As the name of the dish suggests, the trotters are a mixture of sweet, sour and spicy flavours that make it a very appetizing dish that goes well with plain rice. Make sure you cook extra rice for the day. The sourness and spiciness are just right but I find it a bit too sweet for my taste buds. This dish is something different from what I used to cook my pork trotter with dark soy sauce and sweet dark vinegar （猪脚醋）。
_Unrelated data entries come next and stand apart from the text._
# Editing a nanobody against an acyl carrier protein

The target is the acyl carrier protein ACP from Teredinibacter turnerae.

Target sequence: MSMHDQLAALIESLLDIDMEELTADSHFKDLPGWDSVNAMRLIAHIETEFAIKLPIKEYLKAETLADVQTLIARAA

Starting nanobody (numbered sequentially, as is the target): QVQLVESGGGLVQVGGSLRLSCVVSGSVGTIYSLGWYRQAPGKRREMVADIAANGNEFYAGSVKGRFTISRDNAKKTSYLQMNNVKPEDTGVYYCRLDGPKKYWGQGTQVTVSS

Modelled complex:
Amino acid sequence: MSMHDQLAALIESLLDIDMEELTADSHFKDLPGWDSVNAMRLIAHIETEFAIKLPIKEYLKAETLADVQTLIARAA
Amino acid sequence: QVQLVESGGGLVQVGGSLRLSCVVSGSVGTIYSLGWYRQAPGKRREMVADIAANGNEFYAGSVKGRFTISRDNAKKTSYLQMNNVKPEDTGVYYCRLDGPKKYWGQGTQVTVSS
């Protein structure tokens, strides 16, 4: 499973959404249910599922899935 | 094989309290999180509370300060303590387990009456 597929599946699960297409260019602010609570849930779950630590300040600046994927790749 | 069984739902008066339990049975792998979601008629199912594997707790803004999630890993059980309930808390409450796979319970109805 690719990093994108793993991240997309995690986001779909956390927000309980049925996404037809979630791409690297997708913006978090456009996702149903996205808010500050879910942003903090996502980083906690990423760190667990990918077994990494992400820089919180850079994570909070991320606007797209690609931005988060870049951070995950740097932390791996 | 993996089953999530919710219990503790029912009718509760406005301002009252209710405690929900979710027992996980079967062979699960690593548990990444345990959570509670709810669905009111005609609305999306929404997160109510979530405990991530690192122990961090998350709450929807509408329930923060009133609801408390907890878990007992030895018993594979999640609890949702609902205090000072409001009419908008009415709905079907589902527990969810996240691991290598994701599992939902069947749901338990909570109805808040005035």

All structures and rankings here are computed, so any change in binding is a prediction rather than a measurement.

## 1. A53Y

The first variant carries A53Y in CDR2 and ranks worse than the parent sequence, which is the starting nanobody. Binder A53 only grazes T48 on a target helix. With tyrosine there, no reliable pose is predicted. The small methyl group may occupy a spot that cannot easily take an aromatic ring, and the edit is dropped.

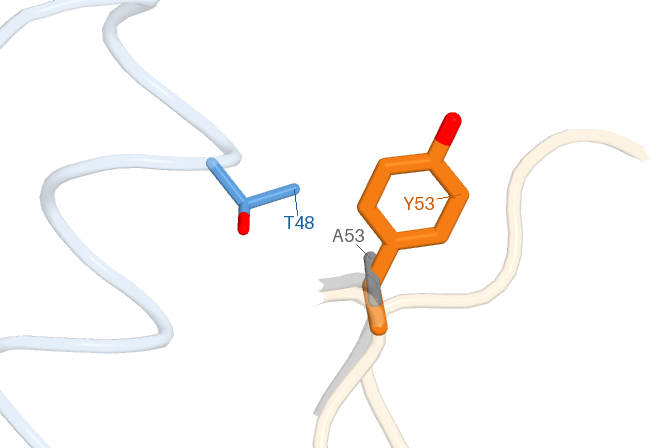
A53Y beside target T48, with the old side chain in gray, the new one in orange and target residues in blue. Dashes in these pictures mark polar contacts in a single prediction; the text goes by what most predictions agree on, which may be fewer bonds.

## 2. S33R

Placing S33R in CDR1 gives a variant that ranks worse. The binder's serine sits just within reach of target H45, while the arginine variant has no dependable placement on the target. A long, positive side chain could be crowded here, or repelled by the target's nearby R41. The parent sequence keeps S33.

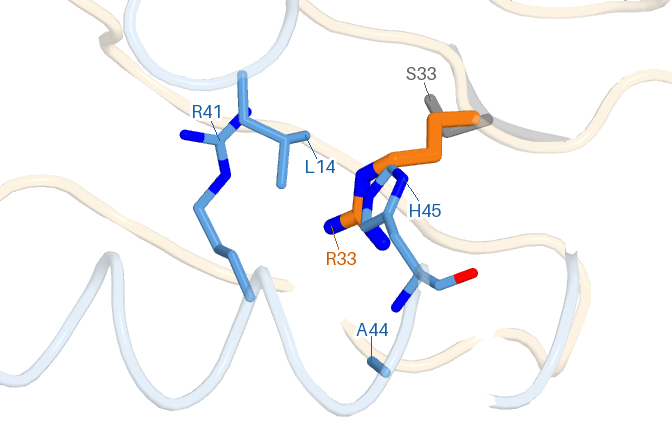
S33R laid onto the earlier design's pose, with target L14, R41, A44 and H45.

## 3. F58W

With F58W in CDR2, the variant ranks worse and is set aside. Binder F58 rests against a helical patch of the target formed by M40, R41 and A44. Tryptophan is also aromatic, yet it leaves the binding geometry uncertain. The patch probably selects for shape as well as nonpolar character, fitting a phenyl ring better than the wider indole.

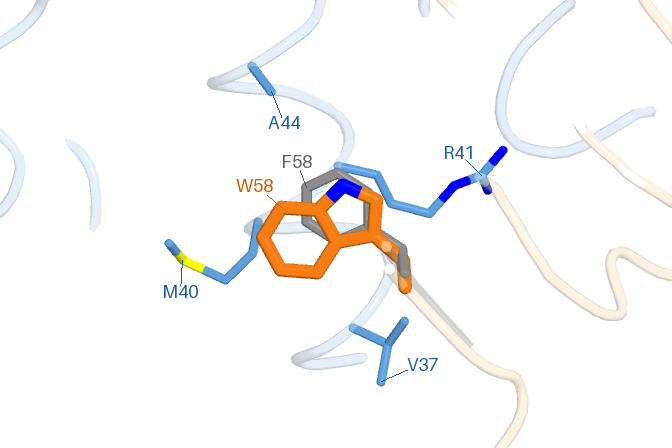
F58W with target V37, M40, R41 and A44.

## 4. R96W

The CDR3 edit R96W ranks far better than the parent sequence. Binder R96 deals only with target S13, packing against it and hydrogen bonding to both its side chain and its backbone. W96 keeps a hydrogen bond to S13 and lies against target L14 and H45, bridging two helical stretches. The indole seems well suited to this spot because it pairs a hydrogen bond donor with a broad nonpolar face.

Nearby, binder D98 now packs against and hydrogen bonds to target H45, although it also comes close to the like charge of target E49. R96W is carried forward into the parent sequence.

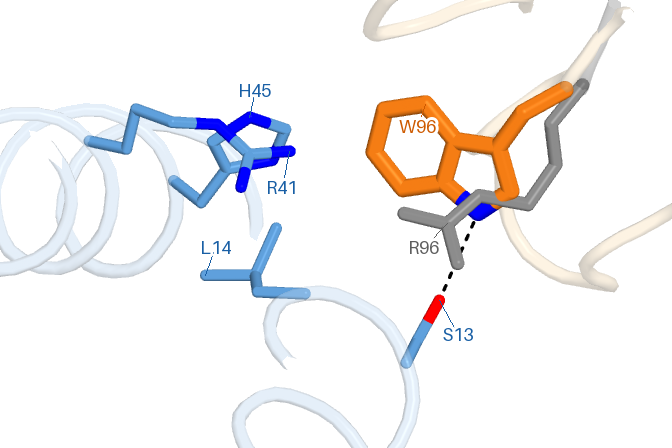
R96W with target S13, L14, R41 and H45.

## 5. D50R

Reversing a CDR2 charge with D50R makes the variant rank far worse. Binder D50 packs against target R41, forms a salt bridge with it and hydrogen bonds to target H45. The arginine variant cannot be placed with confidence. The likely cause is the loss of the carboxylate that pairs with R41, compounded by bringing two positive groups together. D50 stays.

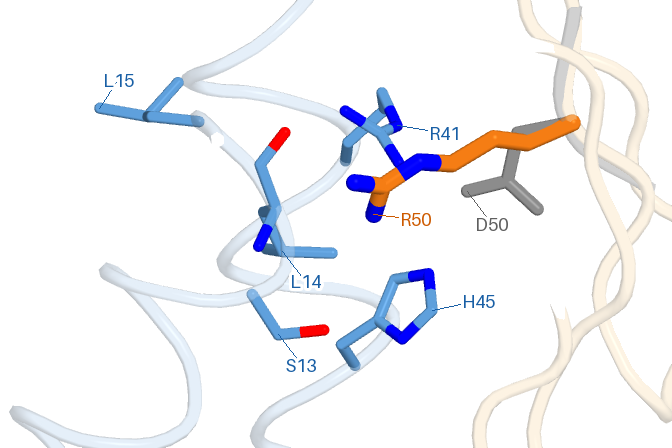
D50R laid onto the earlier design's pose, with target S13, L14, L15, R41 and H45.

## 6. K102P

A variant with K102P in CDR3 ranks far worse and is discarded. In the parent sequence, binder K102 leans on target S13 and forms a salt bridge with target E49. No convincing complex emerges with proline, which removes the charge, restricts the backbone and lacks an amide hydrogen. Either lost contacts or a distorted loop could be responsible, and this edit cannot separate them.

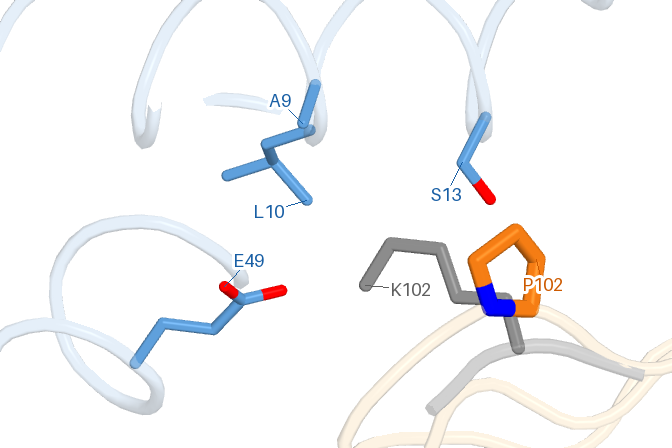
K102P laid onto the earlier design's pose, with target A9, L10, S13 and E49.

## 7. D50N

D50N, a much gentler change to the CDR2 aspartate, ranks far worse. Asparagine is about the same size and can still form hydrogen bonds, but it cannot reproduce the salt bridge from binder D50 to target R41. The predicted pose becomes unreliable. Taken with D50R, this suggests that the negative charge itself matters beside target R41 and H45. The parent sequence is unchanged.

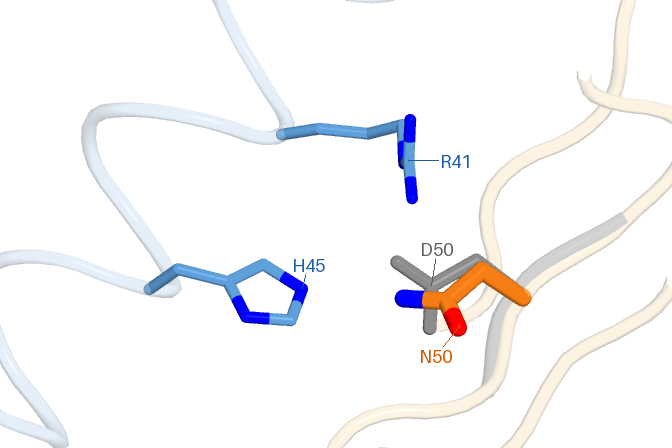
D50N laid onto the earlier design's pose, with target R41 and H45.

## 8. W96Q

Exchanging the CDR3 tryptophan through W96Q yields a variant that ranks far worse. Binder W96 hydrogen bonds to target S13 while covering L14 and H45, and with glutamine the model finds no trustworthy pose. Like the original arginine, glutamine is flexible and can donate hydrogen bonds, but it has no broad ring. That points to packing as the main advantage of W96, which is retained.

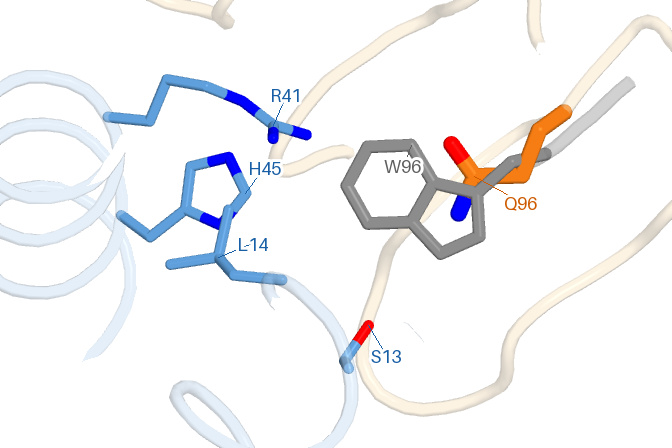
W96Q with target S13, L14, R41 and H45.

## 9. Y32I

It is very delicious and unique - I recommend u to give it a try if you like strong tastes.
~~ 1 pig trotter (cut onto pieces)
~~ 100 g ginger (sliced)
~~ 10 pcs chilli padi
~~ 6 big red chillies
~~ 1 teaspoon chopped garlic
~~ 50 ml Chines rice vinegar (I put 100 ml)
~~ 1 litre water
1 tablespoon oyster sauce
1 tablespoon light soy sauce
1/2 tablespoon dark soy sauce (I put 1 tbsp)
4 tablespoon sugar
1 teaspoon chicken stock granule
~~1) Wash and drain pig trotter.
~~2) Heat up enough oil in the hot work, saute chopped garlic and ginger until fragrant. Add in trotter, stir- fry briskly until the meat changes the colour.
~~3) Add in water, rice vinegar and seasoning, bring to a boil. Put in chilli padi and big red chillies, cover and simmer at low heat for 35-40 minutes until trotters are tender and the gravy has been absorbed by the meat. Dish and serve hot.